Politics on a local level rely on people being willing to volunteer their time and energy. Just as so many other community services do. Health support groups, churches, help for refugees, the local art scene, libraries, every single sports club offering activities for all ages. I witnessed that yesterday when I visited a U 17 tournament about 30 minutes drive away, because a relative I haven’t seen in decades is coaching a participating team. Taking this youth tournament as example: it needs parents or just regular people interested in that sport, who are willing to give up their time to

  • coach
  • drive / chaperone
  • do all the necessary admin
  • take care of the catering for teams and visitors
  • referee or judge

The list goes on and on. Who is going to do all that when we are forced to work 50 hour weeks to create more wealth. Wealth of what kind? And for whom?

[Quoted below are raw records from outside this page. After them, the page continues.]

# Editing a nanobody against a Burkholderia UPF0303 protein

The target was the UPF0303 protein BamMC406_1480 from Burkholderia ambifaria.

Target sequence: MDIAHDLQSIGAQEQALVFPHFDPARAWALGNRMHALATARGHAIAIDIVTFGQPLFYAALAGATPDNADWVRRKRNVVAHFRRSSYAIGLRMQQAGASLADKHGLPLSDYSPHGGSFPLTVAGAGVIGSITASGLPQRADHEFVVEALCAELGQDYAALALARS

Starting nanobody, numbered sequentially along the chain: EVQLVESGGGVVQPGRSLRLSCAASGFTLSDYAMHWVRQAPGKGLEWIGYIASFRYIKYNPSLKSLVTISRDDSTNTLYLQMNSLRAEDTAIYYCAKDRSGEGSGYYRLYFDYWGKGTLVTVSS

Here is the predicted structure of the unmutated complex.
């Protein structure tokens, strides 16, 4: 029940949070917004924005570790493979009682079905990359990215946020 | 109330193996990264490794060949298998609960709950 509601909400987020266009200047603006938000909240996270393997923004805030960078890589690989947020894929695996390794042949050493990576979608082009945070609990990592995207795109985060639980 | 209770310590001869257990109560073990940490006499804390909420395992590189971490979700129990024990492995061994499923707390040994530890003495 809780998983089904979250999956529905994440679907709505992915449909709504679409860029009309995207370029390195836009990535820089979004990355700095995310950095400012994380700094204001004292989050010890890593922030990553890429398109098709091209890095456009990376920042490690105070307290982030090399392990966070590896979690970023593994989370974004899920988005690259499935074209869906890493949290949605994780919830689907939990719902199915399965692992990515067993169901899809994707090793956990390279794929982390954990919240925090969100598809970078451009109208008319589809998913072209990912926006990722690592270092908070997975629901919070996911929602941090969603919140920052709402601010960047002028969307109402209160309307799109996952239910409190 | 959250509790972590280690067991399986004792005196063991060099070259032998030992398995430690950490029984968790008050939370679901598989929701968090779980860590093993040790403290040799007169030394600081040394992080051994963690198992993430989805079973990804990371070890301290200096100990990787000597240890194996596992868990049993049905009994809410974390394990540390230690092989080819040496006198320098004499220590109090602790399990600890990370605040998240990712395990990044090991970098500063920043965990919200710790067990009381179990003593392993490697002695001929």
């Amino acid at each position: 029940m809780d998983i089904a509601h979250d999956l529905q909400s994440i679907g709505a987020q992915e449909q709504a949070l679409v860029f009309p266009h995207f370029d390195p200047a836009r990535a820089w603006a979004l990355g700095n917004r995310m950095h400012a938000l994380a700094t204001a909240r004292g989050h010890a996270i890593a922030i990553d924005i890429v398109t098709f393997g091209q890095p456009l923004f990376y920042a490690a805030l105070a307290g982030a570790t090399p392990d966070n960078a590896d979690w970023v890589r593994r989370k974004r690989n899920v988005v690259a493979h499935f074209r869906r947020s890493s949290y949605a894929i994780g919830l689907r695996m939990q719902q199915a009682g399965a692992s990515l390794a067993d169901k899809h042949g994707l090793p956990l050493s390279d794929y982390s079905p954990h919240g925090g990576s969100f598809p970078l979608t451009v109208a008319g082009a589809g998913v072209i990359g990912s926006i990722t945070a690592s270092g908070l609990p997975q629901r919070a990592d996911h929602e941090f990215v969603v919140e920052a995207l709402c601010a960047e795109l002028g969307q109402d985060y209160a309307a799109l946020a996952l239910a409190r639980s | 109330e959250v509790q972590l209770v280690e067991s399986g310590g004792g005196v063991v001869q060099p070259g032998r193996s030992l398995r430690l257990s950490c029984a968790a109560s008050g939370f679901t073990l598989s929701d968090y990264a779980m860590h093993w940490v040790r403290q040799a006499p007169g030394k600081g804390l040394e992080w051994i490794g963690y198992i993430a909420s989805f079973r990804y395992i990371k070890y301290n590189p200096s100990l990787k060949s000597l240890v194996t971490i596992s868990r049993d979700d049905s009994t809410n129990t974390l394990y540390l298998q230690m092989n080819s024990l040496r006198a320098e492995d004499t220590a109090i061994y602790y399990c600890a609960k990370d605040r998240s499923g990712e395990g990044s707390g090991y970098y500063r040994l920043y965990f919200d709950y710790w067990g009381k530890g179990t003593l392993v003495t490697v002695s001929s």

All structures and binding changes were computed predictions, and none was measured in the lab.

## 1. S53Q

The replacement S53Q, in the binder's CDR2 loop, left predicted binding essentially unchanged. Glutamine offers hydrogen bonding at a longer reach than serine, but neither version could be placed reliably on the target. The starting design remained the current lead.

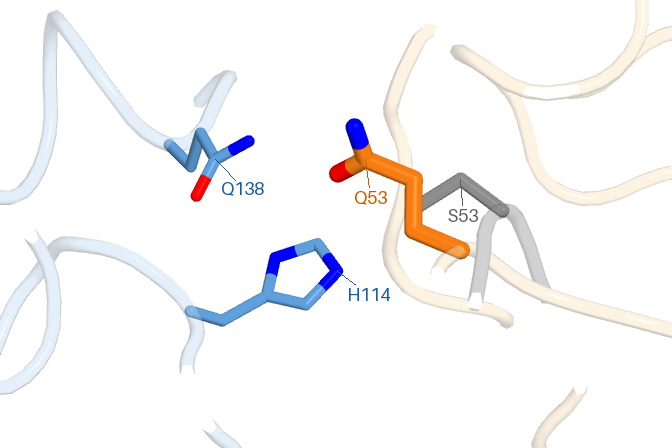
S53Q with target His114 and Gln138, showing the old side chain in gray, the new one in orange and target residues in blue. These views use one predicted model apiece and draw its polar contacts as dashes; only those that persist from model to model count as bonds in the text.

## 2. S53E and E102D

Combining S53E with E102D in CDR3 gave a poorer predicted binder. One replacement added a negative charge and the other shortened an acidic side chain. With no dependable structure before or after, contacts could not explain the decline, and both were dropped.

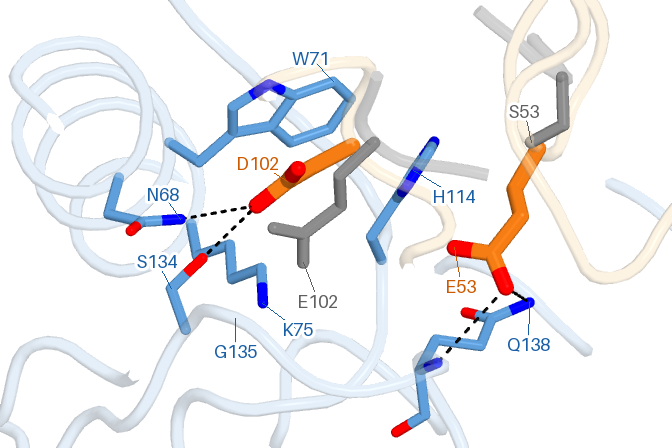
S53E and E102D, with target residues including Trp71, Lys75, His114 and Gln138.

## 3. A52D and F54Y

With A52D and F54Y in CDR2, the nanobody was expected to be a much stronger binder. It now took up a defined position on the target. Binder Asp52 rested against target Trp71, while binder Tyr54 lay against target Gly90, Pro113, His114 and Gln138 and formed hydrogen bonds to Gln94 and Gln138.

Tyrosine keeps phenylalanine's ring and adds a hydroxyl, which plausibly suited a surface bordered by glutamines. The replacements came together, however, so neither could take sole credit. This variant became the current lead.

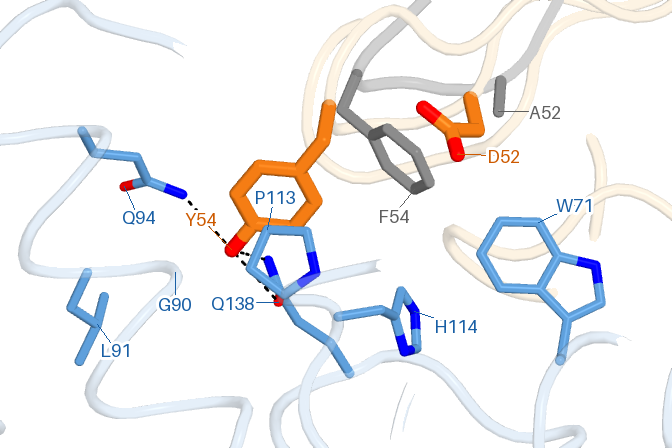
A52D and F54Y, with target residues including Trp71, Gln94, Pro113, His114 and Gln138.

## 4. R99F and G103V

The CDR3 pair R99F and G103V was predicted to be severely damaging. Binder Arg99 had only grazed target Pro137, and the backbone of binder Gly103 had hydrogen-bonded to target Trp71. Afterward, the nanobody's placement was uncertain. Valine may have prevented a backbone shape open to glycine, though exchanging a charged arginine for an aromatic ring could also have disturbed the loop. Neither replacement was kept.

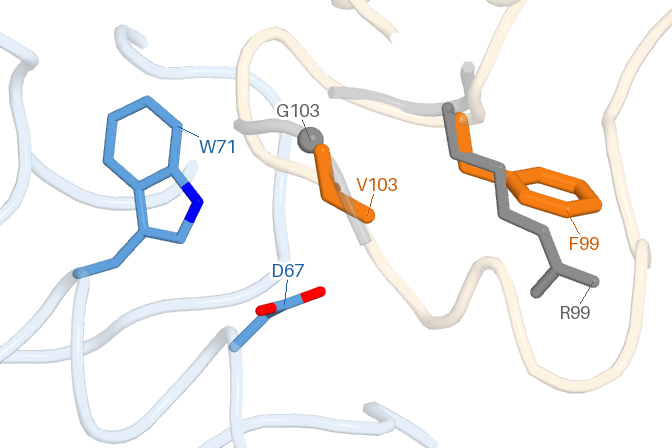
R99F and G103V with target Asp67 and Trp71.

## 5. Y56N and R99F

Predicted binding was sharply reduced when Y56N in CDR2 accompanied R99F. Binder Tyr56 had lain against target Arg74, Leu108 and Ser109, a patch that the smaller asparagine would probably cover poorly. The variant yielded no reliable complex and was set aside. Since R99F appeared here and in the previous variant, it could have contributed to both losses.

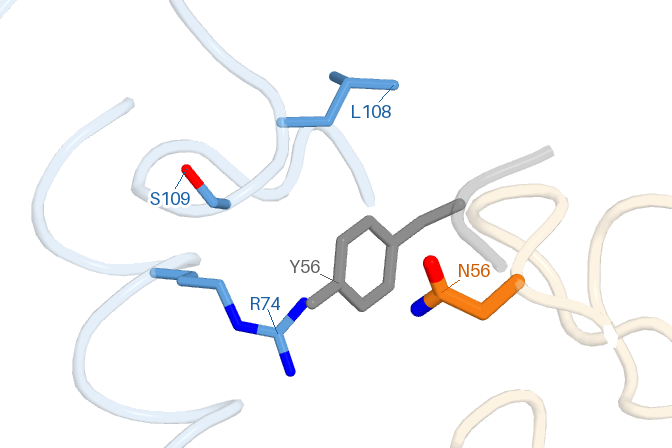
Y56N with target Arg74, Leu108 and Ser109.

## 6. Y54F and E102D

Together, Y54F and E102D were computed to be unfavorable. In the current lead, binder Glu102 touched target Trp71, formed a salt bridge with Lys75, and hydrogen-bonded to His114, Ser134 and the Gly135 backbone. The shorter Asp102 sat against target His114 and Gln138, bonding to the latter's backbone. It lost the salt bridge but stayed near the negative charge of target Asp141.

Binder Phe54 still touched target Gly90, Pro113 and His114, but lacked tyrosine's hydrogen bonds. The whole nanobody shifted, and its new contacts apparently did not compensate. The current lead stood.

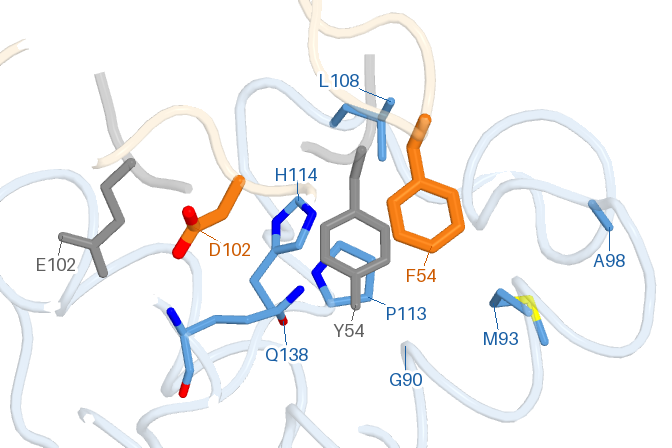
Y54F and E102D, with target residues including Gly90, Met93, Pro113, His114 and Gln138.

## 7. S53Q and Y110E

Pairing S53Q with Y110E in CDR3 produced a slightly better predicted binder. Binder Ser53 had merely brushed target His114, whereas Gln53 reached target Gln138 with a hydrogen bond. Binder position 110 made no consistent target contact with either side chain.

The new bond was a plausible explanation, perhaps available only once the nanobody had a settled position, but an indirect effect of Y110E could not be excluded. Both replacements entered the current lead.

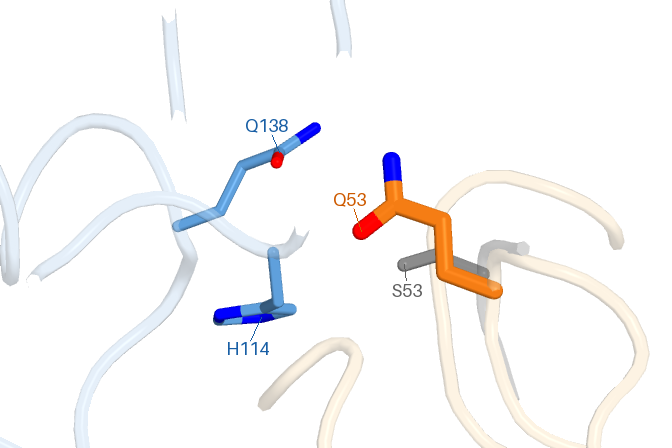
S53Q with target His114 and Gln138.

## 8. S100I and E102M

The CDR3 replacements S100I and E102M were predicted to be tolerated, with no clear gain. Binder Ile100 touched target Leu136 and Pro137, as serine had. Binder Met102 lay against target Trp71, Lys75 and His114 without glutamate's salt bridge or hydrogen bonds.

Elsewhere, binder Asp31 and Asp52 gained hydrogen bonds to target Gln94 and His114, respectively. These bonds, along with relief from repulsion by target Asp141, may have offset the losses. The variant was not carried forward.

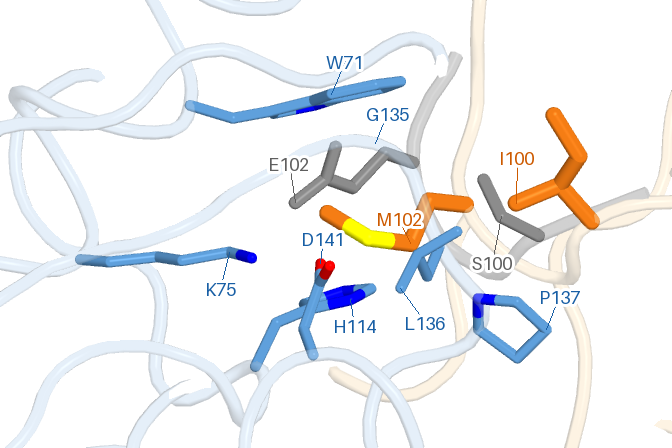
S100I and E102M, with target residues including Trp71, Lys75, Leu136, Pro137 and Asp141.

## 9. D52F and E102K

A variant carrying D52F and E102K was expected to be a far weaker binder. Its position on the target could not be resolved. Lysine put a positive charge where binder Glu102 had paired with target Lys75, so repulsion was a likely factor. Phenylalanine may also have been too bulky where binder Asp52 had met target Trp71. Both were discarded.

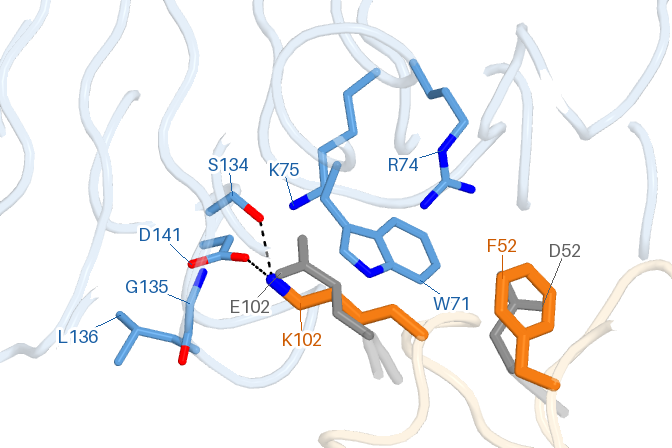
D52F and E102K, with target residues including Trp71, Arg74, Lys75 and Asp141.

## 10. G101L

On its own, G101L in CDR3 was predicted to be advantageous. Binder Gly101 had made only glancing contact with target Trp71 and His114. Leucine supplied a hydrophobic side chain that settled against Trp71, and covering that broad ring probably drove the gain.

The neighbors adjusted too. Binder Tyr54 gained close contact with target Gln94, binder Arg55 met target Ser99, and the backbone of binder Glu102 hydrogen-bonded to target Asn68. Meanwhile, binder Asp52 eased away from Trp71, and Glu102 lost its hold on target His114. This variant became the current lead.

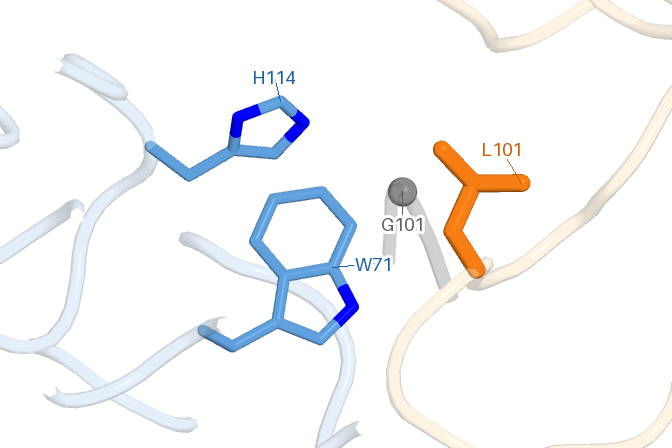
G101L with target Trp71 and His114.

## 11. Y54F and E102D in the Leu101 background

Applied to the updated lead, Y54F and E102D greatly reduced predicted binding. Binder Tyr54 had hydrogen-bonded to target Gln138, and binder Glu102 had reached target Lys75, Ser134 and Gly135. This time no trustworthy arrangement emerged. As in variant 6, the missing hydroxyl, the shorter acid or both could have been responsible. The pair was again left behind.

Thursday was a public holiday here and I had the day off work on Friday as well, so I decided to do something to replenish my mental energy. I took the train to Düsseldorf to visit a museum with two exhibitions which interested me; one of which is closing today. I brought my camera and took lots of photos in the museum and during the stroll towards the very posh city centre as well. I had been aiming for street art, but in the end focused on decals / stickers. They are everywhere on lampposts, traffic lights, hand rails and it was an interesting experience to walk through a city with my eyes sometimes focused on those. There will be tons of photos of the exhibitions and the decals, but I need to sort through them first.